== What you have to do ==
Keep the images out while you retype all of the data exactly.

▬▬▬

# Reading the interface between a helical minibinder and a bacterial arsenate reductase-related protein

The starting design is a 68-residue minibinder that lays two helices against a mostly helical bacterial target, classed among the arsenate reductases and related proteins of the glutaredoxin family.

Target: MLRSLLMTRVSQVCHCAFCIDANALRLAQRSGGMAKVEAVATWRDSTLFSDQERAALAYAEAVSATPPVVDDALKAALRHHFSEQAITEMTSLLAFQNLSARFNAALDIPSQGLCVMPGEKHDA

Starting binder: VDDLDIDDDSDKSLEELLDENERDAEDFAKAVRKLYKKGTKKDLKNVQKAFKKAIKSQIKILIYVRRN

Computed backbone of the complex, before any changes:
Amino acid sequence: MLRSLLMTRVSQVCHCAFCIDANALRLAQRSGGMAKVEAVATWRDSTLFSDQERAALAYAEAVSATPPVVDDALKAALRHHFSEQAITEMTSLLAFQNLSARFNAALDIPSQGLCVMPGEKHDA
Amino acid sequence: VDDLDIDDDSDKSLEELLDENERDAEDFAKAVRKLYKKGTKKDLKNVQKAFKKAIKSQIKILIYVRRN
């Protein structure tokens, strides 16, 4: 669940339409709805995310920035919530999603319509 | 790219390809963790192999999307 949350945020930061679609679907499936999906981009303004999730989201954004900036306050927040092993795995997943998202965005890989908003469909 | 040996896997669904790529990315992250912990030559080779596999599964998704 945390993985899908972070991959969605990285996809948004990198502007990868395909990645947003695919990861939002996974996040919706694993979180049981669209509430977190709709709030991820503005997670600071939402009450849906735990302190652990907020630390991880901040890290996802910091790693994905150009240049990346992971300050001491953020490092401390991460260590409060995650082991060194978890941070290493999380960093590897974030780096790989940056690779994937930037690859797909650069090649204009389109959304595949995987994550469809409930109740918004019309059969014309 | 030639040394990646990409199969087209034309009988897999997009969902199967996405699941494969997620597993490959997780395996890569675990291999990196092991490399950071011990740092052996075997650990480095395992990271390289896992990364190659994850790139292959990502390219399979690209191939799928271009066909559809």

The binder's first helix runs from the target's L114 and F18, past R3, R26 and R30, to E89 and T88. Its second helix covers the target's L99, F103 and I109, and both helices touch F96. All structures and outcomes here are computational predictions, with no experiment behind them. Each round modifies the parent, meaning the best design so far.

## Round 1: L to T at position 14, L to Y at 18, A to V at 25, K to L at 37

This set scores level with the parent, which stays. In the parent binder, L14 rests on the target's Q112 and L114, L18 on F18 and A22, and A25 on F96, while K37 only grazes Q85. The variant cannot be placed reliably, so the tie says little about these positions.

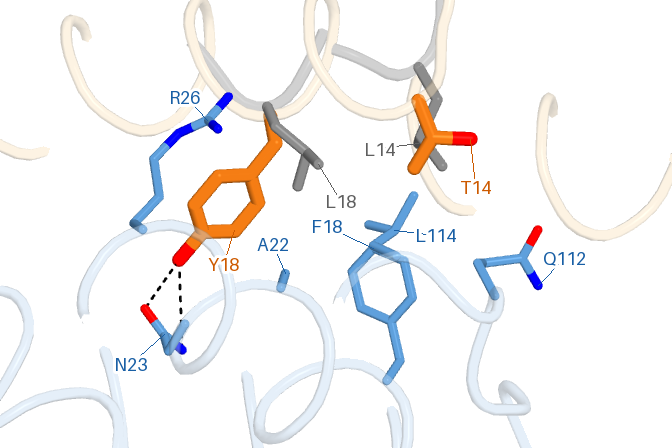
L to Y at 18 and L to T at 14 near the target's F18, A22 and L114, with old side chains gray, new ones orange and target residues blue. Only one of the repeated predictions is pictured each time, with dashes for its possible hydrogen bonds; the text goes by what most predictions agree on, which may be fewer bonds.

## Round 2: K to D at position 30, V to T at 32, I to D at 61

▬▬▬

== The answer ==
# Reading the interface between a helical minibinder and a bacterial arsenate reductase-related protein

The starting design is a 68-residue minibinder that lays two helices against a mostly helical bacterial target, classed among the arsenate reductases and related proteins of the glutaredoxin family.

Target: MLRSLLMTRVSQVCHCAFCIDANALRLAQRSGGMAKVEAVATWRDSTLFSDQERAALAYAEAVSATPPVVDDALKAALRHHFSEQAITEMTSLLAFQNLSARFNAALDIPSQGLCVMPGEKHDA

Starting binder: VDDLDIDDDSDKSLEELLDENERDAEDFAKAVRKLYKKGTKKDLKNVQKAFKKAIKSQIKILIYVRRN

Computed backbone of the complex, before any changes:
Amino acid sequence: MLRSLLMTRVSQVCHCAFCIDANALRLAQRSGGMAKVEAVATWRDSTLFSDQERAALAYAEAVSATPPVVDDALKAALRHHFSEQAITEMTSLLAFQNLSARFNAALDIPSQGLCVMPGEKHDA
Amino acid sequence: VDDLDIDDDSDKSLEELLDENERDAEDFAKAVRKLYKKGTKKDLKNVQKAFKKAIKSQIKILIYVRRN
């Protein structure tokens, strides 16, 4: 669940339409709805995310920035919530999603319509 | 790219390809963790192999999307 949350945020930061679609679907499936999906981009303004999730989201954004900036306050927040092993795995997943998202965005890989908003469909 | 040996896997669904790529990315992250912990030559080779596999599964998704 945390993985899908972070991959969605990285996809948004990198502007990868395909990645947003695919990861939002996974996040919706694993979180049981669209509430977190709709709030991820503005997670600071939402009450849906735990302190652990907020630390991880901040890290996802910091790693994905150009240049990346992971300050001491953020490092401390991460260590409060995650082991060194978890941070290493999380960093590897974030780096790989940056690779994937930037690859797909650069090649204009389109959304595949995987994550469809409930109740918004019309059969014309 | 030639040394990646990409199969087209034309009988897999997009969902199967996405699941494969997620597993490959997780395996890569675990291999990196092991490399950071011990740092052996075997650990480095395992990271390289896992990364190659994850790139292959990502390219399979690209191939799928271009066909559809």

The binder's first helix runs from the target's L114 and F18, past R3, R26 and R30, to E89 and T88. Its second helix covers the target's L99, F103 and I109, and both helices touch F96. All structures and outcomes here are computational predictions, with no experiment behind them. Each round modifies the parent, meaning the best design so far.

## Round 1: L to T at position 14, L to Y at 18, A to V at 25, K to L at 37

This set scores level with the parent, which stays. In the parent binder, L14 rests on the target's Q112 and L114, L18 on F18 and A22, and A25 on F96, while K37 only grazes Q85. The variant cannot be placed reliably, so the tie says little about these positions.

L to Y at 18 and L to T at 14 near the target's F18, A22 and L114, with old side chains gray, new ones orange and target residues blue. Only one of the repeated predictions is pictured each time, with dashes for its possible hydrogen bonds; the text goes by what most predictions agree on, which may be fewer bonds.

## Round 2: K to D at position 30, V to T at 32, I to D at 61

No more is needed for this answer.